__Records from a dataset__.
════════════════

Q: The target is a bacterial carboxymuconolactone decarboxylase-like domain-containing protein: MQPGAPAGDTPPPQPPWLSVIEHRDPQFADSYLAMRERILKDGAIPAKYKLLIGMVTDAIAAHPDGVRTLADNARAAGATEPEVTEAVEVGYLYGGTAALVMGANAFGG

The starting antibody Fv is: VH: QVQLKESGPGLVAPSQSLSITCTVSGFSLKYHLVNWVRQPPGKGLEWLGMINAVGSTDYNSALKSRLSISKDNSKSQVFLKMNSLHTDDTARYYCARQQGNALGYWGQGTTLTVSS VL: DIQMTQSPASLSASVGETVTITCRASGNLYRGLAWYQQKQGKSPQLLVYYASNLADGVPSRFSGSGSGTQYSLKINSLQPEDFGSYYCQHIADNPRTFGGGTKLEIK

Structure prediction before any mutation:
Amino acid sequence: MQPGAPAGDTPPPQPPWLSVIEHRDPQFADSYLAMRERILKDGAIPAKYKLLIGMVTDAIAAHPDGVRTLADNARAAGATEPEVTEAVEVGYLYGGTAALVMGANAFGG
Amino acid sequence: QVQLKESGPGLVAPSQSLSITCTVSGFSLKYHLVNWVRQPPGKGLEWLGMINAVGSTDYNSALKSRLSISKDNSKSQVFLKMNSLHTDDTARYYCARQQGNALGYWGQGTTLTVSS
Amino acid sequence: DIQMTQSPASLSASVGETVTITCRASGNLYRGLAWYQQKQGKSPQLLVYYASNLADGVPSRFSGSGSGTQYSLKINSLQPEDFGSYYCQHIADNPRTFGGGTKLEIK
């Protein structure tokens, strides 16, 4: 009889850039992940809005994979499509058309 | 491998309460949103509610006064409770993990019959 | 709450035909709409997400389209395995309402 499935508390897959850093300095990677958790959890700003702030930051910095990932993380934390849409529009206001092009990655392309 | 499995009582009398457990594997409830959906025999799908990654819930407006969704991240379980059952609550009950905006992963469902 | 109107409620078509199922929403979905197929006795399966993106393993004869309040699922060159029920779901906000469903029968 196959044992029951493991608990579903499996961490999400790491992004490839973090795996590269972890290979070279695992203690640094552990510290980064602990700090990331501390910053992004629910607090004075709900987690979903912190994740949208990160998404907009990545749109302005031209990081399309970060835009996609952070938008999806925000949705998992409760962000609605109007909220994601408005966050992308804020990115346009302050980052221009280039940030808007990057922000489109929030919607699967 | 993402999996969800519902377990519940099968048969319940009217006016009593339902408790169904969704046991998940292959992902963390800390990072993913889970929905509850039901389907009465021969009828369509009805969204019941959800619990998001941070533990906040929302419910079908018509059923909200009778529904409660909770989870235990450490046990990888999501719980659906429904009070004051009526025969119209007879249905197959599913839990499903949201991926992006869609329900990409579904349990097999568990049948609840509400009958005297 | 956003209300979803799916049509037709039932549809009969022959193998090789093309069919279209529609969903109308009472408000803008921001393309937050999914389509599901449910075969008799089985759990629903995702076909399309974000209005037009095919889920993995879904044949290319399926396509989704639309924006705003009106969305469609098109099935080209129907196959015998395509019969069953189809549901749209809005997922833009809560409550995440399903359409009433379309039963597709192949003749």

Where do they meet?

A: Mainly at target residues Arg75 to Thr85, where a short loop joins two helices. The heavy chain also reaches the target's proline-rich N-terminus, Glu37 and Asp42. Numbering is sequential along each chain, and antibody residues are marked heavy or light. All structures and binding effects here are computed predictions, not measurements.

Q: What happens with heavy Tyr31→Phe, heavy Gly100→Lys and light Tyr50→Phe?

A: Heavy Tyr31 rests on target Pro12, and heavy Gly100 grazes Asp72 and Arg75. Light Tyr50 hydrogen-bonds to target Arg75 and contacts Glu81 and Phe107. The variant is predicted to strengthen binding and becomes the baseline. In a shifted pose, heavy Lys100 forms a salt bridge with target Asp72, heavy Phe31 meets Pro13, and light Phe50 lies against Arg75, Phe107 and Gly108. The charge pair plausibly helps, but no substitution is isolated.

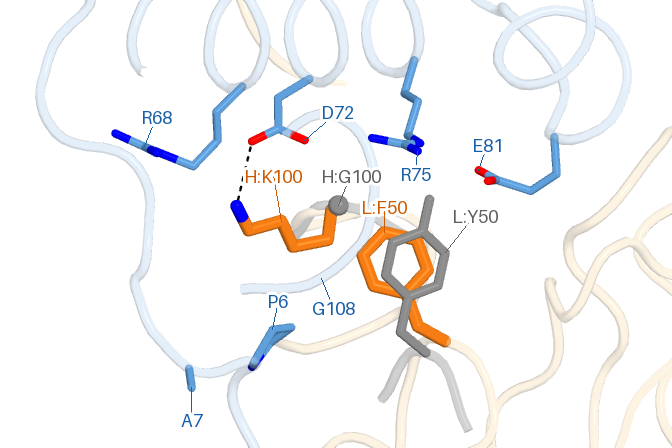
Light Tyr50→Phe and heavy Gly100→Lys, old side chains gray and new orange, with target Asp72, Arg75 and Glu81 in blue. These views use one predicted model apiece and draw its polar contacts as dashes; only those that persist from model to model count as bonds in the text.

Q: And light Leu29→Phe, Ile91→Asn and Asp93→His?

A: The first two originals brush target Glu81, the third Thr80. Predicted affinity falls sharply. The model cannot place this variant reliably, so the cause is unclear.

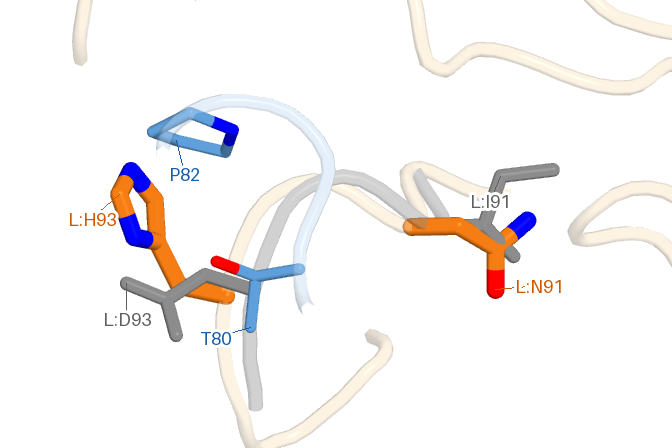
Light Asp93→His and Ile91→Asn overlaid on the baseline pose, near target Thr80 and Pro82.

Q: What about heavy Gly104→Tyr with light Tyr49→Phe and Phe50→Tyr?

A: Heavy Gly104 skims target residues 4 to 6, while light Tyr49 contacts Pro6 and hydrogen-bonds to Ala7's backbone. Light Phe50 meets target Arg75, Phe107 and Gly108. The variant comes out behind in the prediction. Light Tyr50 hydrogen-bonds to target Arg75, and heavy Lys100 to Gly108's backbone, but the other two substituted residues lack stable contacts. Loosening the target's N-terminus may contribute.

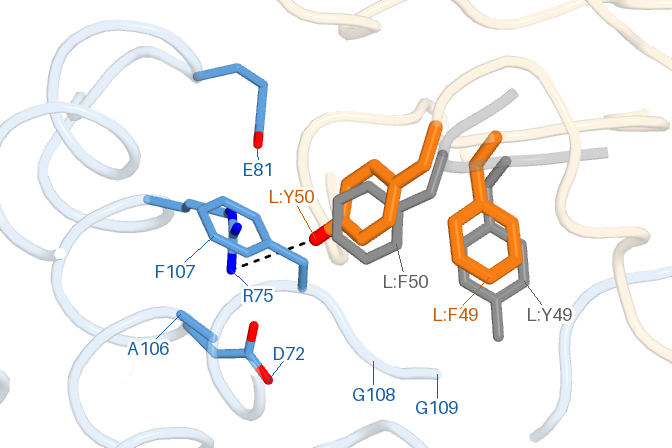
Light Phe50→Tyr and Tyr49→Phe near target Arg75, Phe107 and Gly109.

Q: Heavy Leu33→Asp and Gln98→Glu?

════════════════

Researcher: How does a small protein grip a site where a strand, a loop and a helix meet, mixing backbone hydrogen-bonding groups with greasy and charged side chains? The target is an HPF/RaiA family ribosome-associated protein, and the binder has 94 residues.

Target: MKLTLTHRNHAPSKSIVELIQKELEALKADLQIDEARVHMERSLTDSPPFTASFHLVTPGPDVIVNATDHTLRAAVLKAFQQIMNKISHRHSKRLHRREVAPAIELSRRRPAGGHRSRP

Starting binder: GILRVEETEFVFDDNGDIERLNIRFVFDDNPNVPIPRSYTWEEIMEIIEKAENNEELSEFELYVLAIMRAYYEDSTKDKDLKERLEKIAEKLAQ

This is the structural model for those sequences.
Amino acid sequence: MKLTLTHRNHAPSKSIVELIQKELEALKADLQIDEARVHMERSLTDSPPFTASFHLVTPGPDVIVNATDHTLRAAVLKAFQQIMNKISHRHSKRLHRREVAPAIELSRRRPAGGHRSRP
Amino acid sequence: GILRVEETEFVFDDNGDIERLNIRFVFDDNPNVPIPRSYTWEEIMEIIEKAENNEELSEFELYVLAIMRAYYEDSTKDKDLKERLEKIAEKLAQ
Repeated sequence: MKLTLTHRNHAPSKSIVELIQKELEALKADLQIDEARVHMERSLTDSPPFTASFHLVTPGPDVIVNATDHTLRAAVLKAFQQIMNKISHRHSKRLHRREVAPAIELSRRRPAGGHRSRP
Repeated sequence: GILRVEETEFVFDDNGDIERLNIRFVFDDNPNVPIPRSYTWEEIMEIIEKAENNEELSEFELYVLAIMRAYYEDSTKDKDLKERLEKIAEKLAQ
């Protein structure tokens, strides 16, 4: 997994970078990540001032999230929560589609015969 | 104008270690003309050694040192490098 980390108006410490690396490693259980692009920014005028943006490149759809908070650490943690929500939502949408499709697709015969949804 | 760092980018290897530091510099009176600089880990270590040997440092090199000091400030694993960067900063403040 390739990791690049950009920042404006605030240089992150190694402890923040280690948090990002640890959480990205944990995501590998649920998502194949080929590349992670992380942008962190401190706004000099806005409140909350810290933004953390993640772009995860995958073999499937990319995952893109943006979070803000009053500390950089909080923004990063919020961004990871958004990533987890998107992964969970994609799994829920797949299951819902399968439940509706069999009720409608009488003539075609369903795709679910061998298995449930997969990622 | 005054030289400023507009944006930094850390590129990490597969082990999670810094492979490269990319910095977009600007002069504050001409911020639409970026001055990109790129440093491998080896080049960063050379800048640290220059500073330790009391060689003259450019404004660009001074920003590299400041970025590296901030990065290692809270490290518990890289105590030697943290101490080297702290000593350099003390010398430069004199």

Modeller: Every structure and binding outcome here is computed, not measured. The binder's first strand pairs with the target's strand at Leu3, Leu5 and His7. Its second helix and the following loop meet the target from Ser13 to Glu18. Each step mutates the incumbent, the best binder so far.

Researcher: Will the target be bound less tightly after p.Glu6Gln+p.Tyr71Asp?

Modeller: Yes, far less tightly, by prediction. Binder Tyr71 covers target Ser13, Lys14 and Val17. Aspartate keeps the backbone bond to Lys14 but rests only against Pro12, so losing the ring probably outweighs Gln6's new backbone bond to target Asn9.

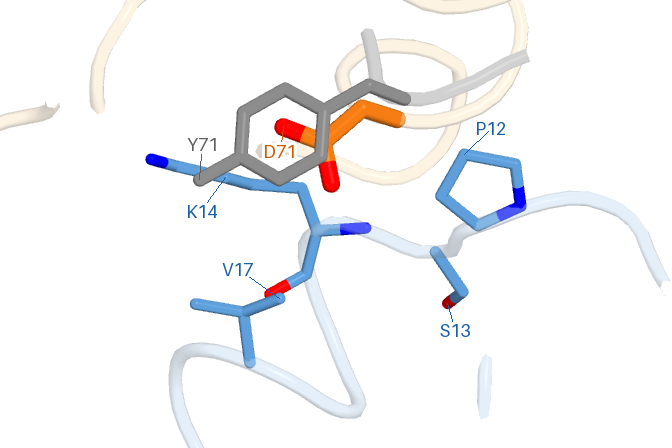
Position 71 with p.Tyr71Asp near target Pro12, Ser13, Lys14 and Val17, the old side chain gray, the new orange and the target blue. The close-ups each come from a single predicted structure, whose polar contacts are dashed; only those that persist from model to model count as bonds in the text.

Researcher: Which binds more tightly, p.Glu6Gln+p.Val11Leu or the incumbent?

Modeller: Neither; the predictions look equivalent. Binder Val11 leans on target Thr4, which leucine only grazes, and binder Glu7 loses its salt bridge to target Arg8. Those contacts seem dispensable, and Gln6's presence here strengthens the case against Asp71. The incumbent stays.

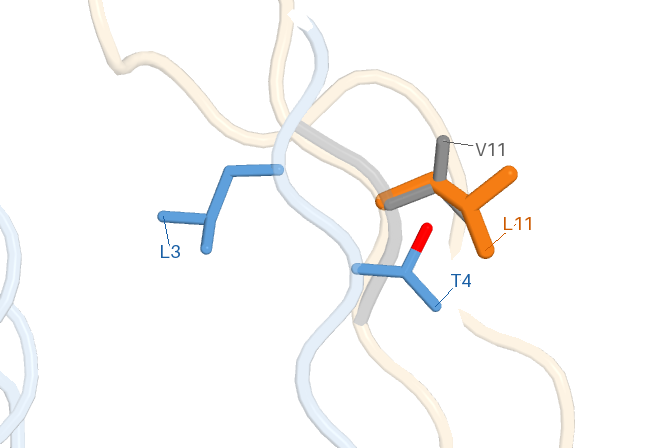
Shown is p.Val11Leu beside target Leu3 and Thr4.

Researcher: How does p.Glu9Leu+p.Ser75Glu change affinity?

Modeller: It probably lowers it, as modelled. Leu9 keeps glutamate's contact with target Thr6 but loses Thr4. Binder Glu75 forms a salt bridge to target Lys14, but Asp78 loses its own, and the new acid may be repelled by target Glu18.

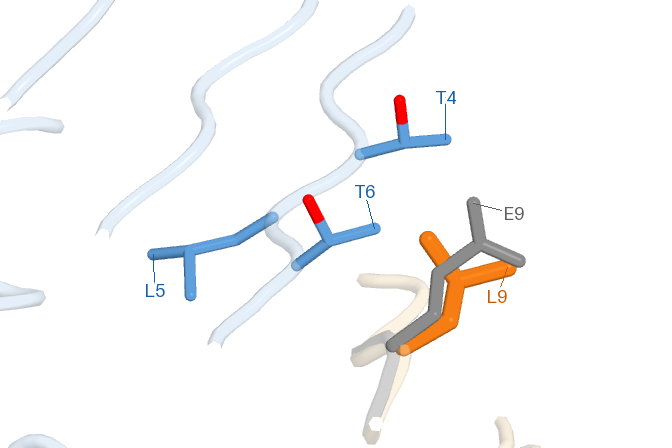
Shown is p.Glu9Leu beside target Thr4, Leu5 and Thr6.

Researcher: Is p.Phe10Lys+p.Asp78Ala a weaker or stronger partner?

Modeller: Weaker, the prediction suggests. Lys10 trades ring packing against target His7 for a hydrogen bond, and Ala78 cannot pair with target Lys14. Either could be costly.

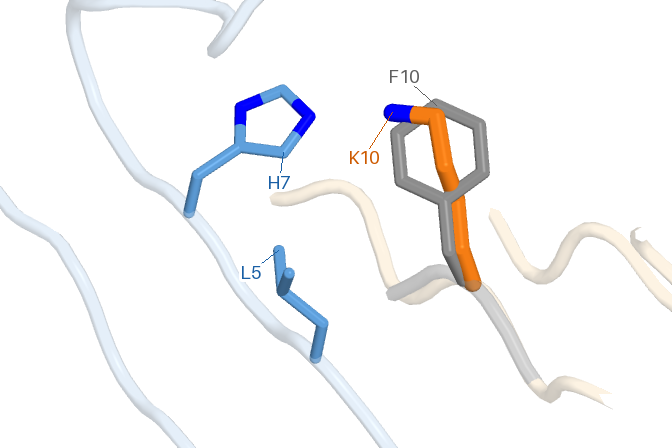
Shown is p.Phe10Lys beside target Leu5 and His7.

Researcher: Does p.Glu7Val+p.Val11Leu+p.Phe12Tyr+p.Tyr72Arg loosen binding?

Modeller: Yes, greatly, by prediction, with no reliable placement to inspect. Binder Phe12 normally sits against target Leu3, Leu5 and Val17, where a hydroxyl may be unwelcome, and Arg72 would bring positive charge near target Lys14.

════════════════

__AIM OF THE EXERCISE__.
Filter the data for the string "MQPGAPAGDTPPPQPPWLSVIEHRDPQFADSYLAMRERILKDGAIPAKYKLLIGMVTDAIAAHPDGVRTLADNARAAGATEPEVTEAVEVGYLYGGTAALVMGANAFGG". Copy each matching line.

__FINAL ANSWER__.
Q: The target is a bacterial carboxymuconolactone decarboxylase-like domain-containing protein: MQPGAPAGDTPPPQPPWLSVIEHRDPQFADSYLAMRERILKDGAIPAKYKLLIGMVTDAIAAHPDGVRTLADNARAAGATEPEVTEAVEVGYLYGGTAALVMGANAFGG
Amino acid sequence: MQPGAPAGDTPPPQPPWLSVIEHRDPQFADSYLAMRERILKDGAIPAKYKLLIGMVTDAIAAHPDGVRTLADNARAAGATEPEVTEAVEVGYLYGGTAALVMGANAFGG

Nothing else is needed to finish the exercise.